In April we started Evolving KDE. The goal of Evolving KDE is to take an honest look at ourselves and evaluate where we are and where we want to go. Based on the answers to these questions we can then figure out how to get us there. The result should bring clarity on a number of questions: What do we do, why do we do it and what is everyone’s role in it? We started with a survey for existing users and contributors to figure out how we all see KDE collectively. We have received 202 responses to the survey and gone through all of them. 92 of the respondends identified themselves as users and 91 as active contributors. (The rest specified “other”.) Most of the active contributors are involved casually or intermittent and are involved for 5 or more years. More than half of the survey responses came from Europe.
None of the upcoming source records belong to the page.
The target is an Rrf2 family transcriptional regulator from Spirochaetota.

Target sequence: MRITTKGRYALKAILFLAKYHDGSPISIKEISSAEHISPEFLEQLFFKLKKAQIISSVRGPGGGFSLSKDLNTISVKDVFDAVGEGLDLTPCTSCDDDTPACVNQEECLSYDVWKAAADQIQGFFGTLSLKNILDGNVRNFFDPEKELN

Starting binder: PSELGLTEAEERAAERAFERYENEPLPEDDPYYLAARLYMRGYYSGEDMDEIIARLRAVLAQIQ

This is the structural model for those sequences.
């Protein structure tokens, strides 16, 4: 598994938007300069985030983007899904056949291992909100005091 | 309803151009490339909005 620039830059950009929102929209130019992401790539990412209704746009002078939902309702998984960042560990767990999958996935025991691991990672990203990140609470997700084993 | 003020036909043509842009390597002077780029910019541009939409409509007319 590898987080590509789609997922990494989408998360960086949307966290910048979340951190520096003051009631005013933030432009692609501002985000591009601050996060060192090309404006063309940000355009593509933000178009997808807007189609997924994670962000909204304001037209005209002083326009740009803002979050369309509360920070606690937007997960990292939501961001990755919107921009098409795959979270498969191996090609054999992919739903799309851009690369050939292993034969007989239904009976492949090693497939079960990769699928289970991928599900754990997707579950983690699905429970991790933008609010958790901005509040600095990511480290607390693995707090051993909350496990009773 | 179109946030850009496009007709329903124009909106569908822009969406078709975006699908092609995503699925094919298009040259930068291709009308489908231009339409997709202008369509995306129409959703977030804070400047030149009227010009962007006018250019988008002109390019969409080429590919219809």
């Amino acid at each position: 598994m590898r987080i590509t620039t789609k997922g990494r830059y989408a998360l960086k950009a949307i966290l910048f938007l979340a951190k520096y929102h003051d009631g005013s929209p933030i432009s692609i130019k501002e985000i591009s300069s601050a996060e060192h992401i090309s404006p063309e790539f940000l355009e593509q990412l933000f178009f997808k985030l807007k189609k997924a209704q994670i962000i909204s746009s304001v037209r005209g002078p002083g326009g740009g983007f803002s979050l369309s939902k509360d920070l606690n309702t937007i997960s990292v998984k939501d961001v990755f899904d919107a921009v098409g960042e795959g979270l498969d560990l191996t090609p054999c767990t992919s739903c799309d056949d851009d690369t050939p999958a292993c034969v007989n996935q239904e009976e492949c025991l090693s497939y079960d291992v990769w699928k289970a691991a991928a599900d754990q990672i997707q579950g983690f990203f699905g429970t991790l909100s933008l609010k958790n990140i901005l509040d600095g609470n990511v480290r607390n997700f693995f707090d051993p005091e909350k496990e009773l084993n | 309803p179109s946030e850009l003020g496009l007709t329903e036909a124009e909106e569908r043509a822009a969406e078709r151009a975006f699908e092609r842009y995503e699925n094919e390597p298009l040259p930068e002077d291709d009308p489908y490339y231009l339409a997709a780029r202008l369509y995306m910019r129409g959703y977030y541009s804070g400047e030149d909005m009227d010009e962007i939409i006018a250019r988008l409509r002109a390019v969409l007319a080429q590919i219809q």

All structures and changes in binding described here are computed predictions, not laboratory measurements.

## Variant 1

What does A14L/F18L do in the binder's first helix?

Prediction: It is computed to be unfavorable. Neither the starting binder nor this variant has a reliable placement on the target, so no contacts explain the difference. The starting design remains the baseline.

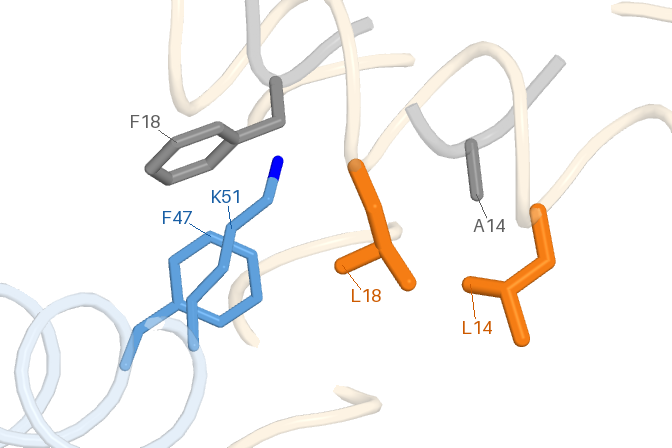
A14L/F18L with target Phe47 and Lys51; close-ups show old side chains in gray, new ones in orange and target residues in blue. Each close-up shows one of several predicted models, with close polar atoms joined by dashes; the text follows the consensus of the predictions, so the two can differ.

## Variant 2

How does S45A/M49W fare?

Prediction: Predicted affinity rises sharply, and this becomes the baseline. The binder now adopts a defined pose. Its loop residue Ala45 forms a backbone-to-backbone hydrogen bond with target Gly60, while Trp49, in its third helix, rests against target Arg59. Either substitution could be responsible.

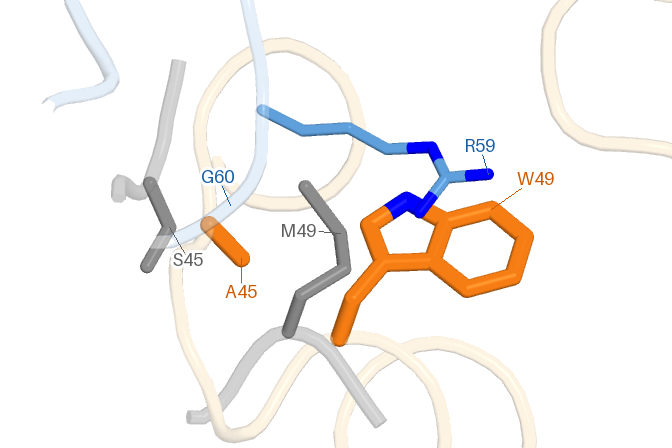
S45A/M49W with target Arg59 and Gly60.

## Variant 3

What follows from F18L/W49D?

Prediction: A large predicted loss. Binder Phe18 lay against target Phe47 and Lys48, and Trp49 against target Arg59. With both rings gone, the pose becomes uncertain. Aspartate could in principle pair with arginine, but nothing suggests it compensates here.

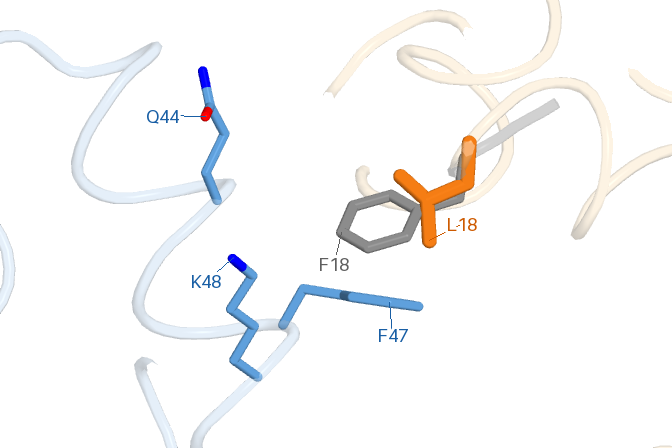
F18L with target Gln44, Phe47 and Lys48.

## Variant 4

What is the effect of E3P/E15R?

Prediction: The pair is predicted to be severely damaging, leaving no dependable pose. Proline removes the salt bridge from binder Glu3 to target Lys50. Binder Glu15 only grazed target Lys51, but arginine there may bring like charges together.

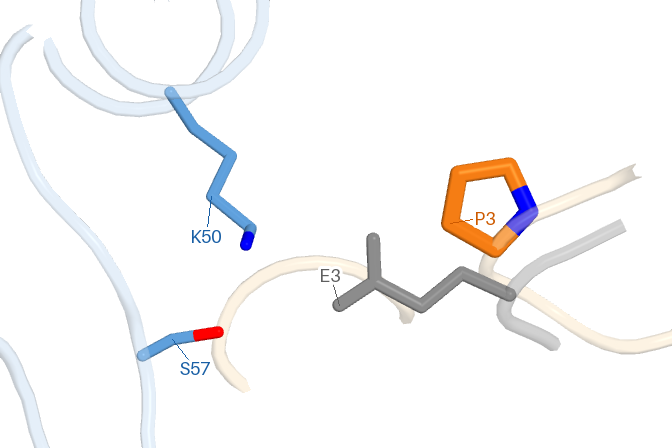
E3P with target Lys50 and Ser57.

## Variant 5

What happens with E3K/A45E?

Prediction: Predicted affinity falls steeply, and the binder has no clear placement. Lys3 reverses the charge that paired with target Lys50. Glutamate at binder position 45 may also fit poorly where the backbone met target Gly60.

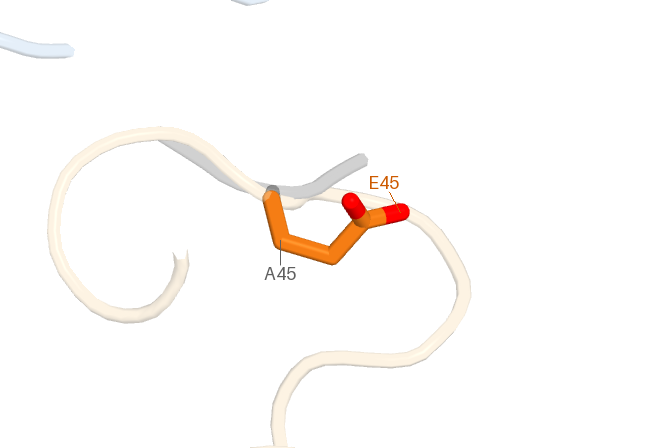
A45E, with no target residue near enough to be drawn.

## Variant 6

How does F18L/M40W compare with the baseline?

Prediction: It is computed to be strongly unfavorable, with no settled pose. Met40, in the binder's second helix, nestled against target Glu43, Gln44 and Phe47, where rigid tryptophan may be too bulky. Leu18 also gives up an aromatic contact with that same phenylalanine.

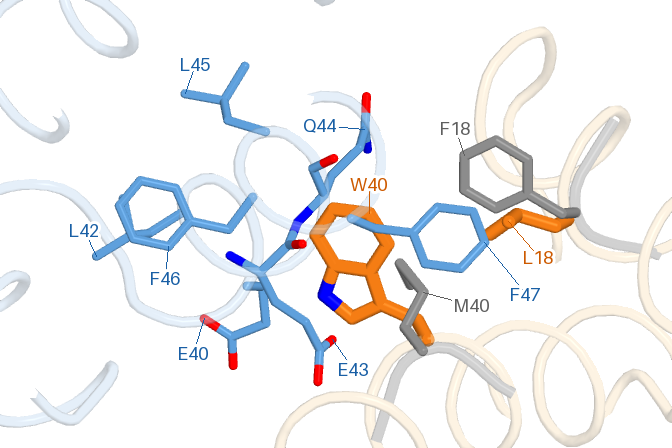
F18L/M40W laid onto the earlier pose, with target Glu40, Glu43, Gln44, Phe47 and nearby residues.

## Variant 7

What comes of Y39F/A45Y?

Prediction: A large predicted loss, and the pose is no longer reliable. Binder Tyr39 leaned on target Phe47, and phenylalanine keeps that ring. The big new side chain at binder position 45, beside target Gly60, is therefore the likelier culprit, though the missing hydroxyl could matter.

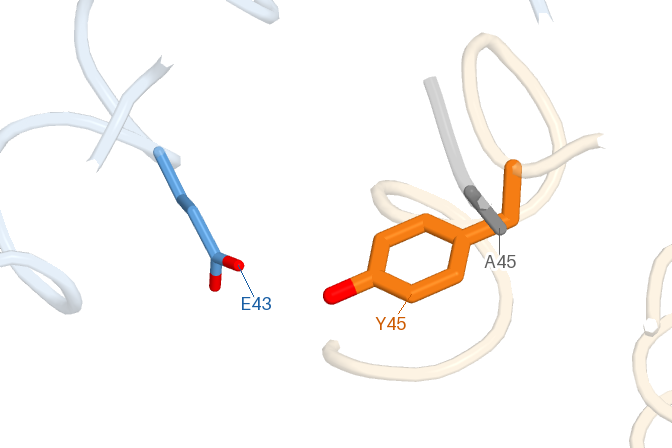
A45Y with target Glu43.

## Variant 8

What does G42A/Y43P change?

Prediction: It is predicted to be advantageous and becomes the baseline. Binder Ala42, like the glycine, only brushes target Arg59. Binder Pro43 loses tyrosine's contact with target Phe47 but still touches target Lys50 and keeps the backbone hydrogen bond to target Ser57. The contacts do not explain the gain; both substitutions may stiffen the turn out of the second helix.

The results (which were already sent to the KDE Community mailing list before Akademy) can be summarized as follows:
What motivates you and makes you happy when contributing within the KDE community?
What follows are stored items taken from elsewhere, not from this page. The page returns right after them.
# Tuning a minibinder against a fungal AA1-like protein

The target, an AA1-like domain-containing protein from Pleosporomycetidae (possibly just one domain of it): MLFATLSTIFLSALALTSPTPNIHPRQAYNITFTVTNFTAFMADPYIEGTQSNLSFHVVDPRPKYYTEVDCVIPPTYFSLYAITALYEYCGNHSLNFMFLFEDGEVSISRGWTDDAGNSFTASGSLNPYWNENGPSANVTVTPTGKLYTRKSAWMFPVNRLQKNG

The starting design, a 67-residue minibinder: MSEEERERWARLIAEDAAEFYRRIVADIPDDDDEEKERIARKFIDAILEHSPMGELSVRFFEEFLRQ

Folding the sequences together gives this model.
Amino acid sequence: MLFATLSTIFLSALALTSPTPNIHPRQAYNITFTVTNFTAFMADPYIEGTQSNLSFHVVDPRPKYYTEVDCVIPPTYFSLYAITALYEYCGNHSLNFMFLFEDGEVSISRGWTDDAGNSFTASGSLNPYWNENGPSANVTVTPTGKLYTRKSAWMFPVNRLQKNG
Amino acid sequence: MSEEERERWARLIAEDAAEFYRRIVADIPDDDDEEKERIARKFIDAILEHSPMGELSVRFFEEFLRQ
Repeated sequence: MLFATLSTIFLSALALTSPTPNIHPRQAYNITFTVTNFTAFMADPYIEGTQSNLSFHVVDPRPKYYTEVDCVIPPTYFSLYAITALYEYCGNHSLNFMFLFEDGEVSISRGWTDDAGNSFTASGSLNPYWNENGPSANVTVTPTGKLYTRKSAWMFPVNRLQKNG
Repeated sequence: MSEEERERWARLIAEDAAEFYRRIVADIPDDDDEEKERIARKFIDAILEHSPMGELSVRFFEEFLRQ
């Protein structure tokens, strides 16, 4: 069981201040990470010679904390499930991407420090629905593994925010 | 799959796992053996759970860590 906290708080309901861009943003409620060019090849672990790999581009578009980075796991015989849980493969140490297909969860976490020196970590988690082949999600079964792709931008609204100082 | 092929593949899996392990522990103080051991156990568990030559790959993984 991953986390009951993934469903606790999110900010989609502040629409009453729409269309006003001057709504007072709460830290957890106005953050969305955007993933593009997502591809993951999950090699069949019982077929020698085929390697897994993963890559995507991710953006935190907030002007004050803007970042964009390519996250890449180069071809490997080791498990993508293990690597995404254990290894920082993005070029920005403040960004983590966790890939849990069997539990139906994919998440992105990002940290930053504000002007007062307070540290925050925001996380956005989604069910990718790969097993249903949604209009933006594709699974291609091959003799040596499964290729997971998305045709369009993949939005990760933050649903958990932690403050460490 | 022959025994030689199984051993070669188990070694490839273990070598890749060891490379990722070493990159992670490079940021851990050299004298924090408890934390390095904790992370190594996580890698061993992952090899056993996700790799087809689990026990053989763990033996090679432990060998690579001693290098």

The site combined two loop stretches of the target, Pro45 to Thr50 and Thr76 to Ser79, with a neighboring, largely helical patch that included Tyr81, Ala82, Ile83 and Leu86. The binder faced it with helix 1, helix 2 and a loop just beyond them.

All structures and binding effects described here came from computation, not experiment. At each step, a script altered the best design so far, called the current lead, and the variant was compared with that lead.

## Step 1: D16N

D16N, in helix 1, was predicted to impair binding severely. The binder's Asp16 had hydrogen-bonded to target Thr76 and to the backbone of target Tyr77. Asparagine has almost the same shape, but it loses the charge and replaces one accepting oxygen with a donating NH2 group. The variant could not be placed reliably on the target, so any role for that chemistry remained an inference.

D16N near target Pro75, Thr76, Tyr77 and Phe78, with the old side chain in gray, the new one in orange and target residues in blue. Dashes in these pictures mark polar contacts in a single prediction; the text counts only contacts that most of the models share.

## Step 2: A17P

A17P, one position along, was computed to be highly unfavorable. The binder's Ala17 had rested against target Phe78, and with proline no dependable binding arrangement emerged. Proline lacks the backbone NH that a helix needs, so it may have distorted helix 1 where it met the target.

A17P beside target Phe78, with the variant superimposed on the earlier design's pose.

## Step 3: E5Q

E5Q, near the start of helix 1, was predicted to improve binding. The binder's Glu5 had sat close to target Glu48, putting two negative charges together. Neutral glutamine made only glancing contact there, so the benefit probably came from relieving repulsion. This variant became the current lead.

The responses indicate that most people are motivated by being in a great community. After that the technology is mentioned. Runner ups include: the potential impact one’s contributions can have, identifying with the ideology of the project, scratching one’s own itch and the potential for learning by contributing.
What do you appreciate in the KDE Community?
Survey responses here almost uniformly focused on the friendliness of the KDE Community. Openness was mentioned second-most. People also appreciate that it is easy for them to get support from others inside the community. Runners ups include: technical excellence, diversity and the products we produce.
What holds you back in your involvement with the KDE community?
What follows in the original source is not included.